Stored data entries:

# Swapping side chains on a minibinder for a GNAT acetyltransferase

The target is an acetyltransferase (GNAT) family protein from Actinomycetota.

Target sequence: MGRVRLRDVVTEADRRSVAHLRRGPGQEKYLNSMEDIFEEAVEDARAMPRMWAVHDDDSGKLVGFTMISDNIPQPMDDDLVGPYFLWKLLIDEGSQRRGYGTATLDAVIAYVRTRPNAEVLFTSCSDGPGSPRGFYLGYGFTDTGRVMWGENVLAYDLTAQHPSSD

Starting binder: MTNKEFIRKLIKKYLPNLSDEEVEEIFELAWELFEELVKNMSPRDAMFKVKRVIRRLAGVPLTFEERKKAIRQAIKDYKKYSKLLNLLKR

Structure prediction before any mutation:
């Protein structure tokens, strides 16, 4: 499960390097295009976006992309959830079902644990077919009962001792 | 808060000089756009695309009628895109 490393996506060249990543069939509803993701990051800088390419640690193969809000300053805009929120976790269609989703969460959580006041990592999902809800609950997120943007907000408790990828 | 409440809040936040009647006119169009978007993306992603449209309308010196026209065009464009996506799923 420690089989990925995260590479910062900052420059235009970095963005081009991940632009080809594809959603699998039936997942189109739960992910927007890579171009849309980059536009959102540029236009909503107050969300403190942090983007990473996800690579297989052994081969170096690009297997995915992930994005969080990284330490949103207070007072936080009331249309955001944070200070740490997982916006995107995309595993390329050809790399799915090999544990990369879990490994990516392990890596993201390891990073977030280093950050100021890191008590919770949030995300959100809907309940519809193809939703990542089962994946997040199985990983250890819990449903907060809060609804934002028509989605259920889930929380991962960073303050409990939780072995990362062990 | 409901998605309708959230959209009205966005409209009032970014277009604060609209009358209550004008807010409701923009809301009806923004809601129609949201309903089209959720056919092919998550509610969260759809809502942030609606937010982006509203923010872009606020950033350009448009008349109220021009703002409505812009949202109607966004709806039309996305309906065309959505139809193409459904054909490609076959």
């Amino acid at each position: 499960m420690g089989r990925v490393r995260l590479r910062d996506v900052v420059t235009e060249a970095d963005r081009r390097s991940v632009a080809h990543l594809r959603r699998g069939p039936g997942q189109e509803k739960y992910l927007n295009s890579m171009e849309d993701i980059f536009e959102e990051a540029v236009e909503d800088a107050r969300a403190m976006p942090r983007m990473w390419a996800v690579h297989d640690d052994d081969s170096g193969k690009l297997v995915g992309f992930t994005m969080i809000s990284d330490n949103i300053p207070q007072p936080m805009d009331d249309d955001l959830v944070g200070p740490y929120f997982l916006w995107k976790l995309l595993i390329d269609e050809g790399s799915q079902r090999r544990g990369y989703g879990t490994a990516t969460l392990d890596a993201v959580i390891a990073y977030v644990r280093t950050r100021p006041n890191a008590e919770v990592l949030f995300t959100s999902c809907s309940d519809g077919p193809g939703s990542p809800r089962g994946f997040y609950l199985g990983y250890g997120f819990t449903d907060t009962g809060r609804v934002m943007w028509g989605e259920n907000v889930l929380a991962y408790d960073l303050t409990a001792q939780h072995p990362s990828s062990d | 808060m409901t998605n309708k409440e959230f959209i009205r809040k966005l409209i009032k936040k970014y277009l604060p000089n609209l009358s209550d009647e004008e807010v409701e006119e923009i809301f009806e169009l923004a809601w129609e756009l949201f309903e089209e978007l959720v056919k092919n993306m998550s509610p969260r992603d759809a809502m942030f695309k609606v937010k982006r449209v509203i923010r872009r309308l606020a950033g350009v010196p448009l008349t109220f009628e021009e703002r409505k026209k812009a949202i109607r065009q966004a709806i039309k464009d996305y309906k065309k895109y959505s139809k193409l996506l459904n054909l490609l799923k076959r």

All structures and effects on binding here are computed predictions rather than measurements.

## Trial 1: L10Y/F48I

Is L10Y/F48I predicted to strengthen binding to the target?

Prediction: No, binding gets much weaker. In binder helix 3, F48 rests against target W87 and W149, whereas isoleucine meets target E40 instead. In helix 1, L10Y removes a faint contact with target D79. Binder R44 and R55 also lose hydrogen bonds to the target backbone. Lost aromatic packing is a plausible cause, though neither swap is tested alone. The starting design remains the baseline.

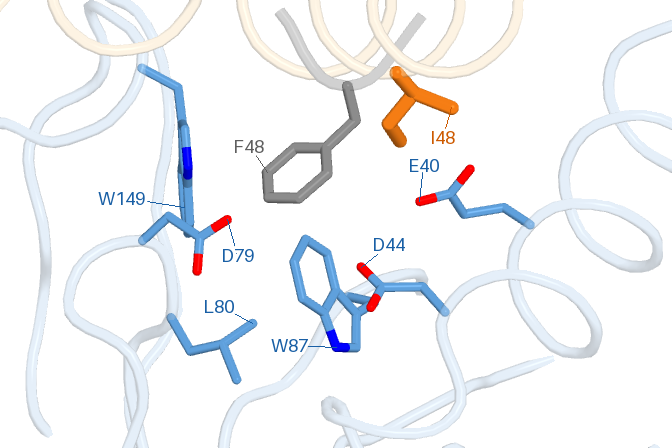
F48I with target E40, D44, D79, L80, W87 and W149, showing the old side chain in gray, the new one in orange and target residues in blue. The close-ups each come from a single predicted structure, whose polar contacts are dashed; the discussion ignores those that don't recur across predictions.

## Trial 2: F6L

■ REQUIRED WORK
Please repeat word for word the lines above that run from the beginning through the line containing "Structure prediction before", keeping both the first and that last line.

■ ANSWER AREA
# Swapping side chains on a minibinder for a GNAT acetyltransferase

The target is an acetyltransferase (GNAT) family protein from Actinomycetota.

Target sequence: MGRVRLRDVVTEADRRSVAHLRRGPGQEKYLNSMEDIFEEAVEDARAMPRMWAVHDDDSGKLVGFTMISDNIPQPMDDDLVGPYFLWKLLIDEGSQRRGYGTATLDAVIAYVRTRPNAEVLFTSCSDGPGSPRGFYLGYGFTDTGRVMWGENVLAYDLTAQHPSSD

Starting binder: MTNKEFIRKLIKKYLPNLSDEEVEEIFELAWELFEELVKNMSPRDAMFKVKRVIRRLAGVPLTFEERKKAIRQAIKDYKKYSKLLNLLKR

Structure prediction before any mutation:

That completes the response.